Napoli, muore a soli 37 anni Antonio Prisco: era responsabile dei diritti dei riders

Napoli, muore a soli 37 anni Antonio Prisco: era responsabile dei diritti dei riders

“Con il lavoro e la sua passione, ha contribuito in maniera importante a svelare lo sfruttamento dei lavoratori e delle lavoratrici governati da un freddo algoritmo”

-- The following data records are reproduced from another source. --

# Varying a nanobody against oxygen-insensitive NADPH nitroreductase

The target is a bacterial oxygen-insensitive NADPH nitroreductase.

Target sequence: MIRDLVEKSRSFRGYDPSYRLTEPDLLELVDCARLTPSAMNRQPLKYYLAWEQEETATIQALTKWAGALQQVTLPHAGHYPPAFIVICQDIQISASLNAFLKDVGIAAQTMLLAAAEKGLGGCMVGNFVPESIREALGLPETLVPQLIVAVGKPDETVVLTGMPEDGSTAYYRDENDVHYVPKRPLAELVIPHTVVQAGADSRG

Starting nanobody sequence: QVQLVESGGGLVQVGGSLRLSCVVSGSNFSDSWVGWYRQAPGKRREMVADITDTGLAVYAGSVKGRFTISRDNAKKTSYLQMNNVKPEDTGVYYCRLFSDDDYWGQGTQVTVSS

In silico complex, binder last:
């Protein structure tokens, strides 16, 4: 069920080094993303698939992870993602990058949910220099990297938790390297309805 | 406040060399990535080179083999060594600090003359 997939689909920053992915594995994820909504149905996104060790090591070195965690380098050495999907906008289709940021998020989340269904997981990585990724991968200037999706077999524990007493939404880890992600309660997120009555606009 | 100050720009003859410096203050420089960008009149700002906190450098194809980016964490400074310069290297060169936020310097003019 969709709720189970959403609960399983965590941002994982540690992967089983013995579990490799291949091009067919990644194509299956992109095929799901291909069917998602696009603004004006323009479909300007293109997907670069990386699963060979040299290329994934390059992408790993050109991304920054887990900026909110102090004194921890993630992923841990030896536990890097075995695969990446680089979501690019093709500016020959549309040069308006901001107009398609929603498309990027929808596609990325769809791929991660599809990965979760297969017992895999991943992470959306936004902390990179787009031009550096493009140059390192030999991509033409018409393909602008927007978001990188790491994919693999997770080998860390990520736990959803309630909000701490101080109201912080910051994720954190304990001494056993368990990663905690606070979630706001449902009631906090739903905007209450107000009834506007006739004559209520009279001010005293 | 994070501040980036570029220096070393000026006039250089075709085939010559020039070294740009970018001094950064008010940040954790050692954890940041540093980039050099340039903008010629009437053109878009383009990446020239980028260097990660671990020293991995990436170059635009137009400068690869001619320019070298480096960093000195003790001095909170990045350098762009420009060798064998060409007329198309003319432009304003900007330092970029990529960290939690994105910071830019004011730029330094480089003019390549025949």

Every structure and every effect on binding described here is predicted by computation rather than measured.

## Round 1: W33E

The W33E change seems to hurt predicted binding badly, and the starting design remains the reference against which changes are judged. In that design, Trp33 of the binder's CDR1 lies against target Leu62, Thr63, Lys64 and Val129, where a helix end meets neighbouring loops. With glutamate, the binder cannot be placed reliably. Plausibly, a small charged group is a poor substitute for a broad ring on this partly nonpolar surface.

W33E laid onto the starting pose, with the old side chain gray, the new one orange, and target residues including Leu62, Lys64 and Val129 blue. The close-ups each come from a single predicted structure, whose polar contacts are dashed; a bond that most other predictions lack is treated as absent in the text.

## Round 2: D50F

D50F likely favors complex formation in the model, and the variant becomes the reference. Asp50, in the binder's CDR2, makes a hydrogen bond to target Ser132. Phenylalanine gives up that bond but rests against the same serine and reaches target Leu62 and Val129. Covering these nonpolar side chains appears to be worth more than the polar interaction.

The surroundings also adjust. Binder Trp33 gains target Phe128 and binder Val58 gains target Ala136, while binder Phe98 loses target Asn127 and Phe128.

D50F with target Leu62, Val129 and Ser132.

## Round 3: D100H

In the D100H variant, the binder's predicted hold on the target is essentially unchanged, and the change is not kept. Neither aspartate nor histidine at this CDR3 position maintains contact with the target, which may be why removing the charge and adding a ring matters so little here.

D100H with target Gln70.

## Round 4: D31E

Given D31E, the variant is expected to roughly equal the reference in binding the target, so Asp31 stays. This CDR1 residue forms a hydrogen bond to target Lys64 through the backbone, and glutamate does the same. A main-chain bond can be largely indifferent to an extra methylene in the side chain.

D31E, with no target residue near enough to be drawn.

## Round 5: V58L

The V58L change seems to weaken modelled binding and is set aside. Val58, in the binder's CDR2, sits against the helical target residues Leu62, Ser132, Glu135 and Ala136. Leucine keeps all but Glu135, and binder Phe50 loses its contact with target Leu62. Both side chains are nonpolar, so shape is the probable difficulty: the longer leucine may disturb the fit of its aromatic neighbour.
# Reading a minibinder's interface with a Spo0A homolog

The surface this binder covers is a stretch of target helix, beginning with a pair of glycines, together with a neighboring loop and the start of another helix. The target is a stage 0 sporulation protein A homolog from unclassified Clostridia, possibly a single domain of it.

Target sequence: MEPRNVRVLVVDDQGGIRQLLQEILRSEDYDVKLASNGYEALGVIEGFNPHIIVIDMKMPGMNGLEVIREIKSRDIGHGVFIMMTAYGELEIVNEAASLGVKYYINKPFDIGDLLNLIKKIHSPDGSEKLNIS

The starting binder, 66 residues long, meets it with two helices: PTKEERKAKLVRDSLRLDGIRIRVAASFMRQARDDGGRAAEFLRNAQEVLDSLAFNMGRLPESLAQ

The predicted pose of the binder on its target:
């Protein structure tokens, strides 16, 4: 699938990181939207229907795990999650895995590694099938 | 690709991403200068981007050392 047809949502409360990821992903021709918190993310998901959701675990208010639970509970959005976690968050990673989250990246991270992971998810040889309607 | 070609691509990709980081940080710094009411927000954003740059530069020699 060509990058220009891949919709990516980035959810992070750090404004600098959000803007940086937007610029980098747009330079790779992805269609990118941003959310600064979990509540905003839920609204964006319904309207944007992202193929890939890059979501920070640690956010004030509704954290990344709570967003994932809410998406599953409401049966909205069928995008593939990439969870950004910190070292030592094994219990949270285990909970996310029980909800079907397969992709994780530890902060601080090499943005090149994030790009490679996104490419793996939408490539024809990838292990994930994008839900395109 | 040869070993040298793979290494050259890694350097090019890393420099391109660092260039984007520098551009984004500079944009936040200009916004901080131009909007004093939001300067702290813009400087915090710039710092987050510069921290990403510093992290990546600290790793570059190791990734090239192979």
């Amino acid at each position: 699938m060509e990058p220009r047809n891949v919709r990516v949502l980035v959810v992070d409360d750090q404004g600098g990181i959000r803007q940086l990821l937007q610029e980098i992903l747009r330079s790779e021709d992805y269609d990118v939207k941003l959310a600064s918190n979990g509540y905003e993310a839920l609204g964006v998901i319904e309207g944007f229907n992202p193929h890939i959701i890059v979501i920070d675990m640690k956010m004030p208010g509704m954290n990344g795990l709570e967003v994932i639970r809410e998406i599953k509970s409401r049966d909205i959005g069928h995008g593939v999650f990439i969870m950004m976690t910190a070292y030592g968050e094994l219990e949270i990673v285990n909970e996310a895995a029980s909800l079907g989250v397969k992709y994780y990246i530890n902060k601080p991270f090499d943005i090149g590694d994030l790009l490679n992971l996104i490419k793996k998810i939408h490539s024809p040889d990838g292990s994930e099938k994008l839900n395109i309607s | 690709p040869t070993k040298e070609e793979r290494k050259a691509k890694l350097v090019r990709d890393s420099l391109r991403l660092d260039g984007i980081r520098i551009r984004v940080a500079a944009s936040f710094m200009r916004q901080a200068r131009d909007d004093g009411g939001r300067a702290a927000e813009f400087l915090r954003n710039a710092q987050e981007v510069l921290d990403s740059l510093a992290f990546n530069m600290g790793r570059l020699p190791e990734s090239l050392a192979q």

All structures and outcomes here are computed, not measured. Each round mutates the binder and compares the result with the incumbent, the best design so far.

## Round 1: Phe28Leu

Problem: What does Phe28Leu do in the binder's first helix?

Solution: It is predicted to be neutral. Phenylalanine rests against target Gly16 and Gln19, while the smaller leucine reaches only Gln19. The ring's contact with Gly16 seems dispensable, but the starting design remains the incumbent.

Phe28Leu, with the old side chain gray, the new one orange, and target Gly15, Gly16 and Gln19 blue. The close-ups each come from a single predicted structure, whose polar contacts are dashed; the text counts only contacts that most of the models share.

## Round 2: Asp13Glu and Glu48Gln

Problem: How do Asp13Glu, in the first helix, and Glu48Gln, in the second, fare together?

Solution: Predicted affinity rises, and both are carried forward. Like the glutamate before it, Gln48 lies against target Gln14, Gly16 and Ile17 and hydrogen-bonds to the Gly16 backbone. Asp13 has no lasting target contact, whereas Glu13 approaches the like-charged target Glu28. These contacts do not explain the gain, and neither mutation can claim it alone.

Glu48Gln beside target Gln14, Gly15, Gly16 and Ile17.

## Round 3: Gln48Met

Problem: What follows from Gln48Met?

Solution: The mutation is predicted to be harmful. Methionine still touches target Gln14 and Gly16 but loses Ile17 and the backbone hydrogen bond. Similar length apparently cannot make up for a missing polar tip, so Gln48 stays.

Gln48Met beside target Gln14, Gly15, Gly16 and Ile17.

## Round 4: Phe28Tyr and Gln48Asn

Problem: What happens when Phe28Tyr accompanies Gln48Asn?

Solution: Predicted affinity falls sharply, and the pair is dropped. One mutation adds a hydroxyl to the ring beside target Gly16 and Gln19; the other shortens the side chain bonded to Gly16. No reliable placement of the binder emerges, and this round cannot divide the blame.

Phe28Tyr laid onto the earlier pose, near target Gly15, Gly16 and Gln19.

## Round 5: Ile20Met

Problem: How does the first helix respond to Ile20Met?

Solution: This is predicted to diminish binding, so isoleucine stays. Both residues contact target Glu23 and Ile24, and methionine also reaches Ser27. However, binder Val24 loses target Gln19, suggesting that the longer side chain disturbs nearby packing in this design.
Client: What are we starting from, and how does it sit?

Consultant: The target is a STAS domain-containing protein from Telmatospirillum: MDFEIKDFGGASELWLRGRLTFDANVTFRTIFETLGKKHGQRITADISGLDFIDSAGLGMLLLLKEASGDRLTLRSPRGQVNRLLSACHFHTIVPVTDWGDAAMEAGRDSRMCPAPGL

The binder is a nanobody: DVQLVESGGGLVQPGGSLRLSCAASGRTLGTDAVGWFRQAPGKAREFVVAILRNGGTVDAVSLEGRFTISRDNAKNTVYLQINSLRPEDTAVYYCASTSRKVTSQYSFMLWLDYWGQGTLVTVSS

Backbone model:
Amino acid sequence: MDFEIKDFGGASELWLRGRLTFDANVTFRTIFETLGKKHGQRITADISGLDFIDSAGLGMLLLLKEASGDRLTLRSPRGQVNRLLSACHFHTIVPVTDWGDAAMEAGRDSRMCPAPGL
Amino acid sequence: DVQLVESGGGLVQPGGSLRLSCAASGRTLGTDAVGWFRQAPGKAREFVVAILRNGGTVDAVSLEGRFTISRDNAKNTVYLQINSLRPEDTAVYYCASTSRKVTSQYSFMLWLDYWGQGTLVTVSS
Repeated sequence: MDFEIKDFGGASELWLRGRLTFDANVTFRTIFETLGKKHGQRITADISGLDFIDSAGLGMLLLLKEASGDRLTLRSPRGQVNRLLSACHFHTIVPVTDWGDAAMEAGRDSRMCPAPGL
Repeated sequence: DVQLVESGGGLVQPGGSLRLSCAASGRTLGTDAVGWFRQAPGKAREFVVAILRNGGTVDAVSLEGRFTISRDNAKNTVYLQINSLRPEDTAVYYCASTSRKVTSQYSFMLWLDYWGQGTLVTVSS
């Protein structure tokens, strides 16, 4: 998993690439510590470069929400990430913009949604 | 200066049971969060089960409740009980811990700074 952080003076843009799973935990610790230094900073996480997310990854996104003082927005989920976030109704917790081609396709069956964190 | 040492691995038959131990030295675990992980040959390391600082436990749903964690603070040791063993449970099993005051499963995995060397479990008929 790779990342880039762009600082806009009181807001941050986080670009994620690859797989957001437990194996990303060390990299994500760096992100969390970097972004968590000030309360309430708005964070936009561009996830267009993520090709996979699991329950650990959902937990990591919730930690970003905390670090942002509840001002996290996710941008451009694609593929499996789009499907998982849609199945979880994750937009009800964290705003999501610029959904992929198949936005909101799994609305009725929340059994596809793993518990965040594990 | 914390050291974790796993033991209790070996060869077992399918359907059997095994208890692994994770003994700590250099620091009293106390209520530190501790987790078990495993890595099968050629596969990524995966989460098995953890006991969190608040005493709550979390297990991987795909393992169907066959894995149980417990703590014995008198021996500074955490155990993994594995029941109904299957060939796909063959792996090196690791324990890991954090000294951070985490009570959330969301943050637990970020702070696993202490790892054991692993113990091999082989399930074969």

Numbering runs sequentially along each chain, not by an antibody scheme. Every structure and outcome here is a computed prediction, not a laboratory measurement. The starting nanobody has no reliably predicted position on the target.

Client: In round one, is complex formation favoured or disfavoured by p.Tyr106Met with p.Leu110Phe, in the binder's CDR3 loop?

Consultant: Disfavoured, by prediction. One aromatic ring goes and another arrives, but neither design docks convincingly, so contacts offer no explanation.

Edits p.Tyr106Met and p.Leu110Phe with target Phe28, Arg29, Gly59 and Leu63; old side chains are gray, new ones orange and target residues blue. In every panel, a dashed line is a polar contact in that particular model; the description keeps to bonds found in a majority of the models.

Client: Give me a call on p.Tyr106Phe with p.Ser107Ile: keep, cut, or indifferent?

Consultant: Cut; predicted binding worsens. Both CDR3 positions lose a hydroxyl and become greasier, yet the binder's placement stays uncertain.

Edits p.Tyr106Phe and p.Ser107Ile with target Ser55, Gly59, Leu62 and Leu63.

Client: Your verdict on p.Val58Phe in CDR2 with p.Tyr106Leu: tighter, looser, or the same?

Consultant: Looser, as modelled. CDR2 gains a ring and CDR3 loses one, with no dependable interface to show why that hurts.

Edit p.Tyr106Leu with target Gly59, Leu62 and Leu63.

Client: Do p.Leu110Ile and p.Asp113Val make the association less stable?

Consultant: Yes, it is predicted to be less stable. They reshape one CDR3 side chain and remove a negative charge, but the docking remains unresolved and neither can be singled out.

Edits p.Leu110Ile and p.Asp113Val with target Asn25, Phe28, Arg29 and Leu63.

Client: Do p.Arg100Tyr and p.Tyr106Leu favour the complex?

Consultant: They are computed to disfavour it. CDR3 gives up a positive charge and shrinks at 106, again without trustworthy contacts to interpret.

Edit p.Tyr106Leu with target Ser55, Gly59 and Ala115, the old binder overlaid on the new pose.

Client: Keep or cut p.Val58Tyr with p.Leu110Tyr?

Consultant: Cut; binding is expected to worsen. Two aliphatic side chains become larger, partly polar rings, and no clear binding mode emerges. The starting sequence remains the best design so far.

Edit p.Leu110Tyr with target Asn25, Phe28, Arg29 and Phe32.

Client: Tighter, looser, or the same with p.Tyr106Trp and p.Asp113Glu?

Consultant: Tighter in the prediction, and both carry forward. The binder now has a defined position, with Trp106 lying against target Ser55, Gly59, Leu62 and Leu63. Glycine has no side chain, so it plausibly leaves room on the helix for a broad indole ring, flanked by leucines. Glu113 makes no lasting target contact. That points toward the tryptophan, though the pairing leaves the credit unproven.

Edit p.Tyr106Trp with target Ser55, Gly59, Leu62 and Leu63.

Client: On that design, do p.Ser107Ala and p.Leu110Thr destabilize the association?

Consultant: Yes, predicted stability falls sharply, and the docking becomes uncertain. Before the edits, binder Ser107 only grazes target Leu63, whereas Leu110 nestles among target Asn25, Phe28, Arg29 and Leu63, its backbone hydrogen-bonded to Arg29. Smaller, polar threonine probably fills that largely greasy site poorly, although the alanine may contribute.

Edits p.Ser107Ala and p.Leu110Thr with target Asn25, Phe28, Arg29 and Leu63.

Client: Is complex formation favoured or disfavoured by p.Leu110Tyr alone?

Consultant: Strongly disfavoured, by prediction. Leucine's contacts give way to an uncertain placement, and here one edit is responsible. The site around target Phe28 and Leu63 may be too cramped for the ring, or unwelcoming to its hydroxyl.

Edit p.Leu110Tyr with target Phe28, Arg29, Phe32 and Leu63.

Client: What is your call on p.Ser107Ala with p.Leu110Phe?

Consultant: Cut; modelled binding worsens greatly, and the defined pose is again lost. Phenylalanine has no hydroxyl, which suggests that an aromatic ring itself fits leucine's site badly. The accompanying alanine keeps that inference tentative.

NAPOLI – Lutto tra i riders napoletani ed italiani in generale. La scorsa notte è morto, a soli 37 anni, Antonio Prisco. L’uomo era responsabile della categoria per la Nidil Cgil che gli ha dedicato questo post per ricordarlo: “È con profondo dolore e tristezza che abbiamo appreso della scomparsa del compagno Antonio Prisco, componente del direttivo della Nidil Cgil Napoli. Antonio era un rider. Con il lavoro e la sua passione, ha contribuito in maniera importante a svelare lo sfruttamento dei lavoratori e delle lavoratrici governati da un freddo algoritmo. Ci mancherà Antonio, come compagno e come uomo, la sua allegria e il suo entusiasmo, la sua fragorosa risata, la sua sensibilità e la sua gentilezza, il suo coraggio, la sua onestà e la sua determinazione. È anche nel suo nome che continueremo a lottare. Alla sua famiglia, alla sua compagna e a tutti coloro che gli hanno voluto bene vanno le nostre condoglianze e la nostra sincera vicinanza. ‘Un passo indietro neanche per la rincorsa. Ciao Antonio, che la terra ti sia lieve“.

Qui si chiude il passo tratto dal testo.